**PROBLEM DESCRIPTION**
In the listing below, how many lines contain the string "reductase"? Answer with the number only.
[EXTRACTED DATA Boundary: Start]
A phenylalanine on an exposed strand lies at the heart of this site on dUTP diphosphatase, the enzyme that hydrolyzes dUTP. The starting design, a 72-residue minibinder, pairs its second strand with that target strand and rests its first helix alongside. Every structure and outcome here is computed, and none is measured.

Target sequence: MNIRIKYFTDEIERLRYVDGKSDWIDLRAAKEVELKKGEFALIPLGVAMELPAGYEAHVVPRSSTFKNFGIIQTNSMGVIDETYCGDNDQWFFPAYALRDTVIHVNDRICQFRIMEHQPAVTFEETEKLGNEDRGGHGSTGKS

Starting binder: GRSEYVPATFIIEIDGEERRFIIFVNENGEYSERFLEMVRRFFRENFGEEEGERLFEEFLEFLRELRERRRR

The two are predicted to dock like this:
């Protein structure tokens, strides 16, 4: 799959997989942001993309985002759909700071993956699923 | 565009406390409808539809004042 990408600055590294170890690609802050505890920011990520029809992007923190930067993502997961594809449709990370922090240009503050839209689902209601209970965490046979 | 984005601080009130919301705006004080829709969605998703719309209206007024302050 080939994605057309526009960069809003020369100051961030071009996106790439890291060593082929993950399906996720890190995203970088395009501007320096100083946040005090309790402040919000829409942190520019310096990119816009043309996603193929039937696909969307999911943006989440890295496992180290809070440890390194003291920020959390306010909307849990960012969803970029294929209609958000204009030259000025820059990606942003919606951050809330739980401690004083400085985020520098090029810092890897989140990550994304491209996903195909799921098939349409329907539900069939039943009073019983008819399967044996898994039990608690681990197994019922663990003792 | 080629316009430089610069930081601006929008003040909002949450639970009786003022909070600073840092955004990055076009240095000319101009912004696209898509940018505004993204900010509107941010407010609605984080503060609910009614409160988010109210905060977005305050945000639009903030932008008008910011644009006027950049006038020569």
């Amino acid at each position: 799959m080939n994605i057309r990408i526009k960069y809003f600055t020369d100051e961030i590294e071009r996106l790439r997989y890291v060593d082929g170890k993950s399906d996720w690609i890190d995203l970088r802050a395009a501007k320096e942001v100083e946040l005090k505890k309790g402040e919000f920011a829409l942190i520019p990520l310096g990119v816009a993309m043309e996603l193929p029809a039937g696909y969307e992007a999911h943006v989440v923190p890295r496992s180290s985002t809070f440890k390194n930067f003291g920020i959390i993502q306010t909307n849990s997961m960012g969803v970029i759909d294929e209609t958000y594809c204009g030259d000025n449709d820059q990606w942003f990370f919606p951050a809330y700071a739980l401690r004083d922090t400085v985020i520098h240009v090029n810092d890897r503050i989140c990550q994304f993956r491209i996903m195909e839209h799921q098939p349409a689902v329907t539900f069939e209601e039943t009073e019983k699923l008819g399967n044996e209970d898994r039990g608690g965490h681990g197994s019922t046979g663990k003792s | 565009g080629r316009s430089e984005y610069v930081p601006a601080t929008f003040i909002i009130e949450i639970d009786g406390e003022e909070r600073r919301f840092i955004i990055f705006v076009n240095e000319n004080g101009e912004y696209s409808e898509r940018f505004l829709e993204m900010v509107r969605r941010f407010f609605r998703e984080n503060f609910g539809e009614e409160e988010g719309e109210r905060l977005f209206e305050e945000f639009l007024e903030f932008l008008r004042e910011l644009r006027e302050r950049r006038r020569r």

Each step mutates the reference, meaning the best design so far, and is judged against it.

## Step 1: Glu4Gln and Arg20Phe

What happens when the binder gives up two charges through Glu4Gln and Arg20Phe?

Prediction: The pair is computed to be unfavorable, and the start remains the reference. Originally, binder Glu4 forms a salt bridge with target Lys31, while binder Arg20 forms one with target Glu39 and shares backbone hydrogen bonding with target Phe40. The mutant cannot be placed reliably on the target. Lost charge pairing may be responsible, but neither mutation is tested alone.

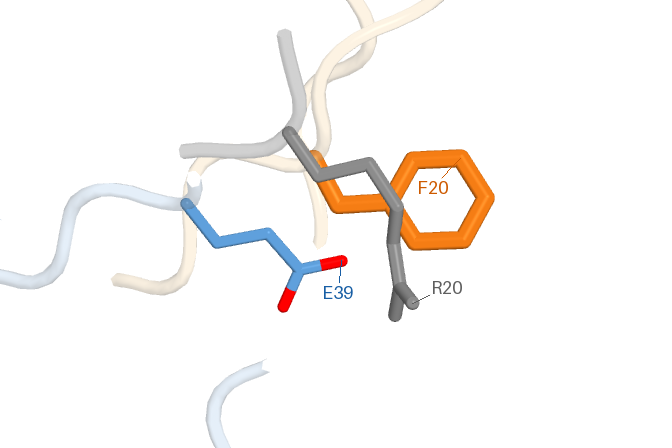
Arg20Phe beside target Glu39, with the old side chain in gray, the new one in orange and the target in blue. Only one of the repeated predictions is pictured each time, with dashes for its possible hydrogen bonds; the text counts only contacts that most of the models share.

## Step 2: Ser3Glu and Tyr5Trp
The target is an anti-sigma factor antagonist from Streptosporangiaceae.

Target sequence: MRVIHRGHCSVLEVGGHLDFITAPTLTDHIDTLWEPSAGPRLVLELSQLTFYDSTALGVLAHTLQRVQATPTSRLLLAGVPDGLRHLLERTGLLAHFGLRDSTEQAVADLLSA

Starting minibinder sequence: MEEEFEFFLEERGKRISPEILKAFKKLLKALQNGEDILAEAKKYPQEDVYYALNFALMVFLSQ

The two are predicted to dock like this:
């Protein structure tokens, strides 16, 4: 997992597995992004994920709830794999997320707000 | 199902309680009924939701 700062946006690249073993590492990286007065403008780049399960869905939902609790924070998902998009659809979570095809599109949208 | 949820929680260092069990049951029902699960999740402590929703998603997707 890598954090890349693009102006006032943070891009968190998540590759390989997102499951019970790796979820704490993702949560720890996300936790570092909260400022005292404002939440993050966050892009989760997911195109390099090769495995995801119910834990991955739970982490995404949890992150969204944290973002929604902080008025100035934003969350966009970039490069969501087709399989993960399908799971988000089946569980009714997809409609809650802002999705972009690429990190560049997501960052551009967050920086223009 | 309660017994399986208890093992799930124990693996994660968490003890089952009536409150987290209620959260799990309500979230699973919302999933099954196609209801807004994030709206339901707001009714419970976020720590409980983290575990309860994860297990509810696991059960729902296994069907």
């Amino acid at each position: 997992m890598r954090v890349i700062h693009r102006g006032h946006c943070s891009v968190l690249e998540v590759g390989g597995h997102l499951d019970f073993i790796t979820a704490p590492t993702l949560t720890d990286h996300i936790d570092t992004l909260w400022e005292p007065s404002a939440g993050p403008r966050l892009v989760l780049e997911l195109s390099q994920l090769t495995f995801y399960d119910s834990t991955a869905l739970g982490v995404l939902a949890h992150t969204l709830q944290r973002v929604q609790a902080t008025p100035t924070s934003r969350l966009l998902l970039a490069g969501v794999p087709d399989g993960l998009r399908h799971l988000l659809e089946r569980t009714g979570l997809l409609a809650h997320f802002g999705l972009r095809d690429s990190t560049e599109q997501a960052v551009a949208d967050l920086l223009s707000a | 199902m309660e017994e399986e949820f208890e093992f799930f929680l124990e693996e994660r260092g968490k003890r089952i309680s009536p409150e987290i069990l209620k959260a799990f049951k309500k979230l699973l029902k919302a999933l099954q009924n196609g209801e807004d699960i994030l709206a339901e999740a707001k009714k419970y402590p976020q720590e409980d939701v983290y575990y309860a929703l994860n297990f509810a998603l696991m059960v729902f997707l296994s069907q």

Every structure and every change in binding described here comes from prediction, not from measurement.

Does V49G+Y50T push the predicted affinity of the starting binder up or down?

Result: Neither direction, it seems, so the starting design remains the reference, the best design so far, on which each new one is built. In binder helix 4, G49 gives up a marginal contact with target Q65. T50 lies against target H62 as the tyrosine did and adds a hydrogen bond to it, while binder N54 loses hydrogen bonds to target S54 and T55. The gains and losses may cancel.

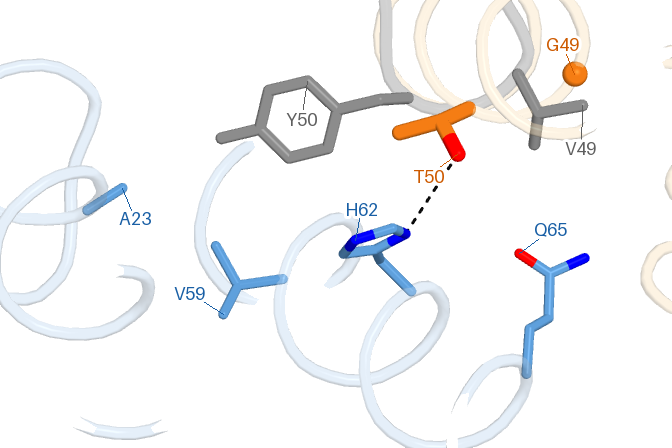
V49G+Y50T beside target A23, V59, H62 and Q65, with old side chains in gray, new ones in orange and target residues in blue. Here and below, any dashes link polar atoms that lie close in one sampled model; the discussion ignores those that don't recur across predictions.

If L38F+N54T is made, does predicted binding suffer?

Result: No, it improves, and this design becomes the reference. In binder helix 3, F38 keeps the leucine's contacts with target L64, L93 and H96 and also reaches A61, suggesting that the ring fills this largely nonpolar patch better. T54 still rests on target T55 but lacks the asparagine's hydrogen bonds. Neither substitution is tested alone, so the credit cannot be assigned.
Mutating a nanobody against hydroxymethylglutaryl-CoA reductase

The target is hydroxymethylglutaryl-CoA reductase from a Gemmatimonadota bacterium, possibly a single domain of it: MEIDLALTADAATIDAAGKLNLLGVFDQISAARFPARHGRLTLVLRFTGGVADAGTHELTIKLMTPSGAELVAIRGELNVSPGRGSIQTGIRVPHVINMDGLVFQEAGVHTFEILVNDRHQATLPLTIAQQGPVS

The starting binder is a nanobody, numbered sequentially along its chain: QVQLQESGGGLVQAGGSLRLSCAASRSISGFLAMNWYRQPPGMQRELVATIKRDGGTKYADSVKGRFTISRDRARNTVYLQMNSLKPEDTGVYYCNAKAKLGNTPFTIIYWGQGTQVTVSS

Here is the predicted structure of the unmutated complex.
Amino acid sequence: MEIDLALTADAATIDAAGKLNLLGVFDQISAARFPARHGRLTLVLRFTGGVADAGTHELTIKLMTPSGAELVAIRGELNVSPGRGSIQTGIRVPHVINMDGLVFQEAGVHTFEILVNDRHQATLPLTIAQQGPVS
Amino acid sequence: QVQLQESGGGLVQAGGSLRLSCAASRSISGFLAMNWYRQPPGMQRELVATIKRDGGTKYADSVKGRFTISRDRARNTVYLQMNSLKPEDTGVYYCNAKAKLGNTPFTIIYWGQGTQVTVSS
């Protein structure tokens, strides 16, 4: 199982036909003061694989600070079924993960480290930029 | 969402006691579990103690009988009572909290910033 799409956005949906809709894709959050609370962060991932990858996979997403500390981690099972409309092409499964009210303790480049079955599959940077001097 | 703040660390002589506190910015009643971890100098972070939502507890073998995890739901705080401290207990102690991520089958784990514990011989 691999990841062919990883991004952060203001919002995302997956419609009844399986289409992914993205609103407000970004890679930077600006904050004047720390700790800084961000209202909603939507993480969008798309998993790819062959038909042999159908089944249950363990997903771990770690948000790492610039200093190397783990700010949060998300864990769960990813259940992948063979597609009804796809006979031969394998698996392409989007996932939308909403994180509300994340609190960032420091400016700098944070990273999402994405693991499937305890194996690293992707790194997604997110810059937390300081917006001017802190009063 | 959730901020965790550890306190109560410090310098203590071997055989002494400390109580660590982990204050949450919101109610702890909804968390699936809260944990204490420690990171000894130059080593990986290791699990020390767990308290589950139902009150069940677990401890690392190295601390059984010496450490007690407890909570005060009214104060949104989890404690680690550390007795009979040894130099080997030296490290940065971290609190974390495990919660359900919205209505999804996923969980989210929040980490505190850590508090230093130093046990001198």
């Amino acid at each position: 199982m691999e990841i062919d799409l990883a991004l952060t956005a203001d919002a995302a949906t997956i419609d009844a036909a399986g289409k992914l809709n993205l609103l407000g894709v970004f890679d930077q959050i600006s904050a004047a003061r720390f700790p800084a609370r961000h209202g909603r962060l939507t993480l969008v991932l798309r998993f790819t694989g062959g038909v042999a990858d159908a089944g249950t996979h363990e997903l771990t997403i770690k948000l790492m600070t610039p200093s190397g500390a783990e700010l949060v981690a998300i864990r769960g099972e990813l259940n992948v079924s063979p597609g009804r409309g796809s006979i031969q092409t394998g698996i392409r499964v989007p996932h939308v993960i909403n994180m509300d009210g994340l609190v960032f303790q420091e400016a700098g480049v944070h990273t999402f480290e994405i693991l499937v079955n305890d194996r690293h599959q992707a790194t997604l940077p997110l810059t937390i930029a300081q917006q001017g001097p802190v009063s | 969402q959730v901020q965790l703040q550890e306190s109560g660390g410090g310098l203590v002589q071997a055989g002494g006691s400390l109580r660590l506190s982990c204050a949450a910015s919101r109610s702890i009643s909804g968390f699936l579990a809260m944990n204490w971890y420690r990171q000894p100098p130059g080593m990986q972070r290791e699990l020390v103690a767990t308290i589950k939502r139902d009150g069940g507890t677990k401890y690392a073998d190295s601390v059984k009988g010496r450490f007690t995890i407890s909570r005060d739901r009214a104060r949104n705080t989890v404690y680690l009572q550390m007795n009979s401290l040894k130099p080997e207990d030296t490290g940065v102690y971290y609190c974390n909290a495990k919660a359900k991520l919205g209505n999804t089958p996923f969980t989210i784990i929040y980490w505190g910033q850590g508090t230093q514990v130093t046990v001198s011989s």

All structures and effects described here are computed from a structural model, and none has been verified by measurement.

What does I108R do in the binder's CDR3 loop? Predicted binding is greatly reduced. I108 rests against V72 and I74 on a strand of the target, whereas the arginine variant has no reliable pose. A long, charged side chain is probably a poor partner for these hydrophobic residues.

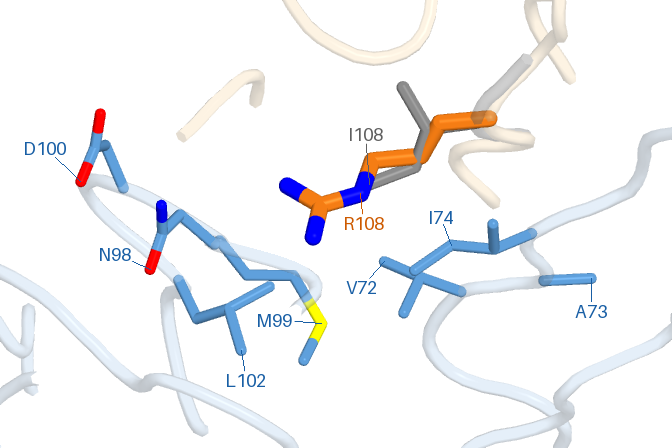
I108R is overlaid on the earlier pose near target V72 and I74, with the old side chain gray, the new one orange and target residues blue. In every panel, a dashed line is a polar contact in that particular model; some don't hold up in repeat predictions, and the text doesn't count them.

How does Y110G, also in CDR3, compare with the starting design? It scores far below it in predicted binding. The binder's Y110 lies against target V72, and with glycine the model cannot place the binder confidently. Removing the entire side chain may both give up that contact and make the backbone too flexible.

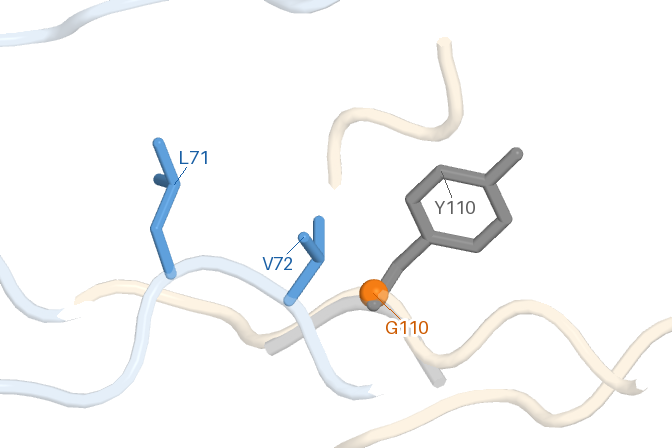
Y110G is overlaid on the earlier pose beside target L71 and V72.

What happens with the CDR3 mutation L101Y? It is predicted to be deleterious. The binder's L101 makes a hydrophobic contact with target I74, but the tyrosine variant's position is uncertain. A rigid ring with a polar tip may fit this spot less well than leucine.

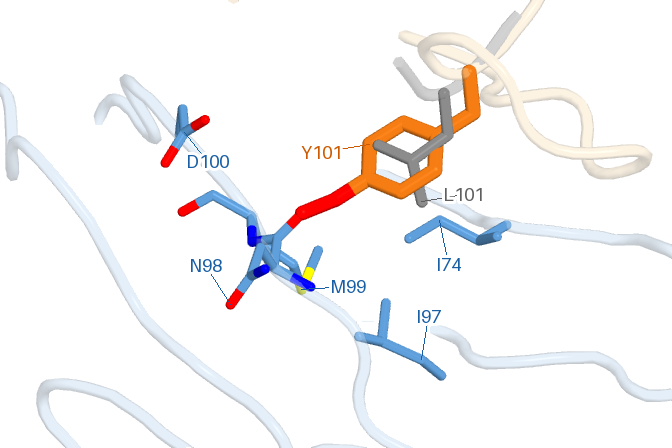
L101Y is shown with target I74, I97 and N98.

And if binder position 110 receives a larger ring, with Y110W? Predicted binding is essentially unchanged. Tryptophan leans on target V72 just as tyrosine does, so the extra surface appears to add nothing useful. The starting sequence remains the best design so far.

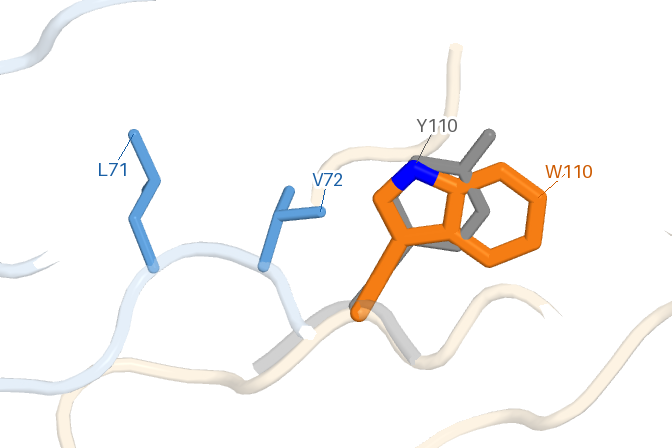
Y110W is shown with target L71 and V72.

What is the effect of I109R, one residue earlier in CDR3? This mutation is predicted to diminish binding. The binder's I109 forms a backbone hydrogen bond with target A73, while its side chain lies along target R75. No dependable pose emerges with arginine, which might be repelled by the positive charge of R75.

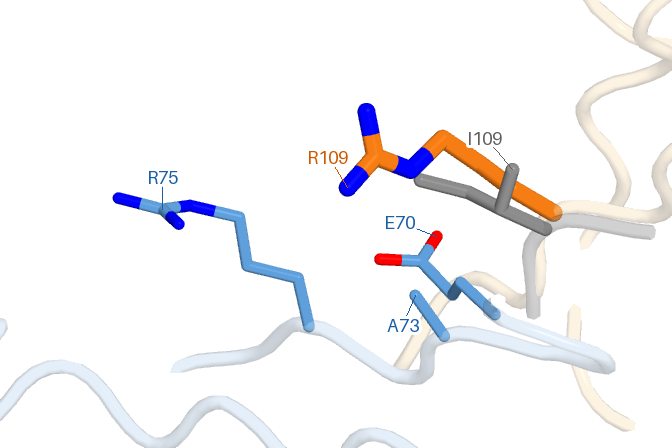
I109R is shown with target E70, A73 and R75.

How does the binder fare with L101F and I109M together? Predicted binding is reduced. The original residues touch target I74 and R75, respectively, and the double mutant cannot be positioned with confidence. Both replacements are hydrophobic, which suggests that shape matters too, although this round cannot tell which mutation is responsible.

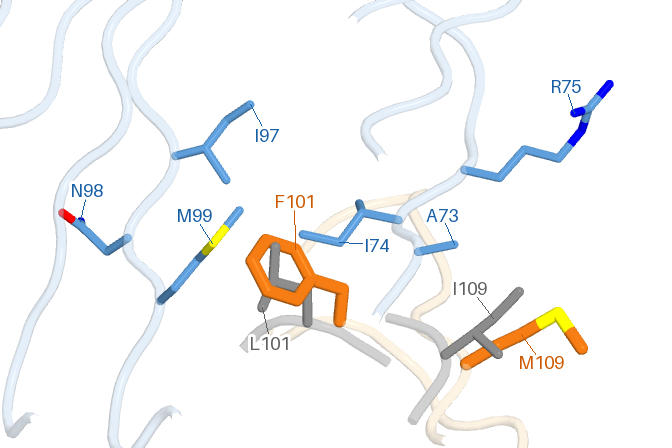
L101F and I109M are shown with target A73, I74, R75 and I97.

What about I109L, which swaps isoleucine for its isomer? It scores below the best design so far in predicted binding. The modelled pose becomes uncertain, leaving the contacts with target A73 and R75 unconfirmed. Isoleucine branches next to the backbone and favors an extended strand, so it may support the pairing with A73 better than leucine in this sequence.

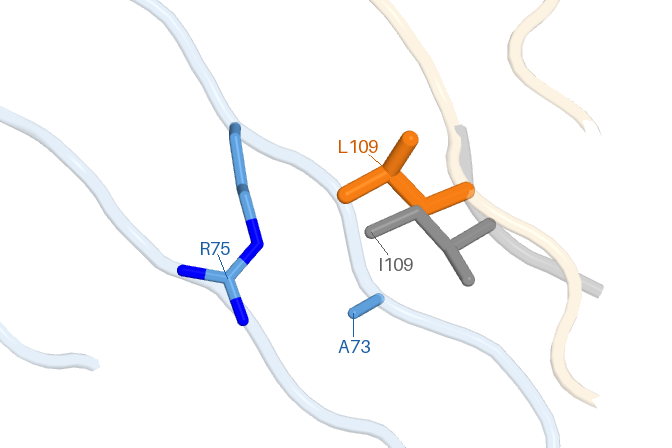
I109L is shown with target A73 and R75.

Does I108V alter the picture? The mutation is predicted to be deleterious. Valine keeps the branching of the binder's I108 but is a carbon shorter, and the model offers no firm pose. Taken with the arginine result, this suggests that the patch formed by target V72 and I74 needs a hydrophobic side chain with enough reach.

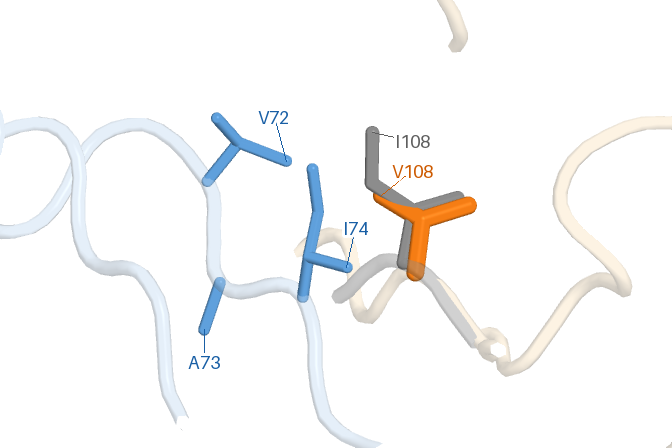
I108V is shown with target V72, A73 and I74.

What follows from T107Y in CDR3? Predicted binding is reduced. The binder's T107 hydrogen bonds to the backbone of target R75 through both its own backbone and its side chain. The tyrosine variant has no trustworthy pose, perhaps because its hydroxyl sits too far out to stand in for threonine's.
[EXTRACTED DATA Boundary: End]
**EXERCISE RESULT**
2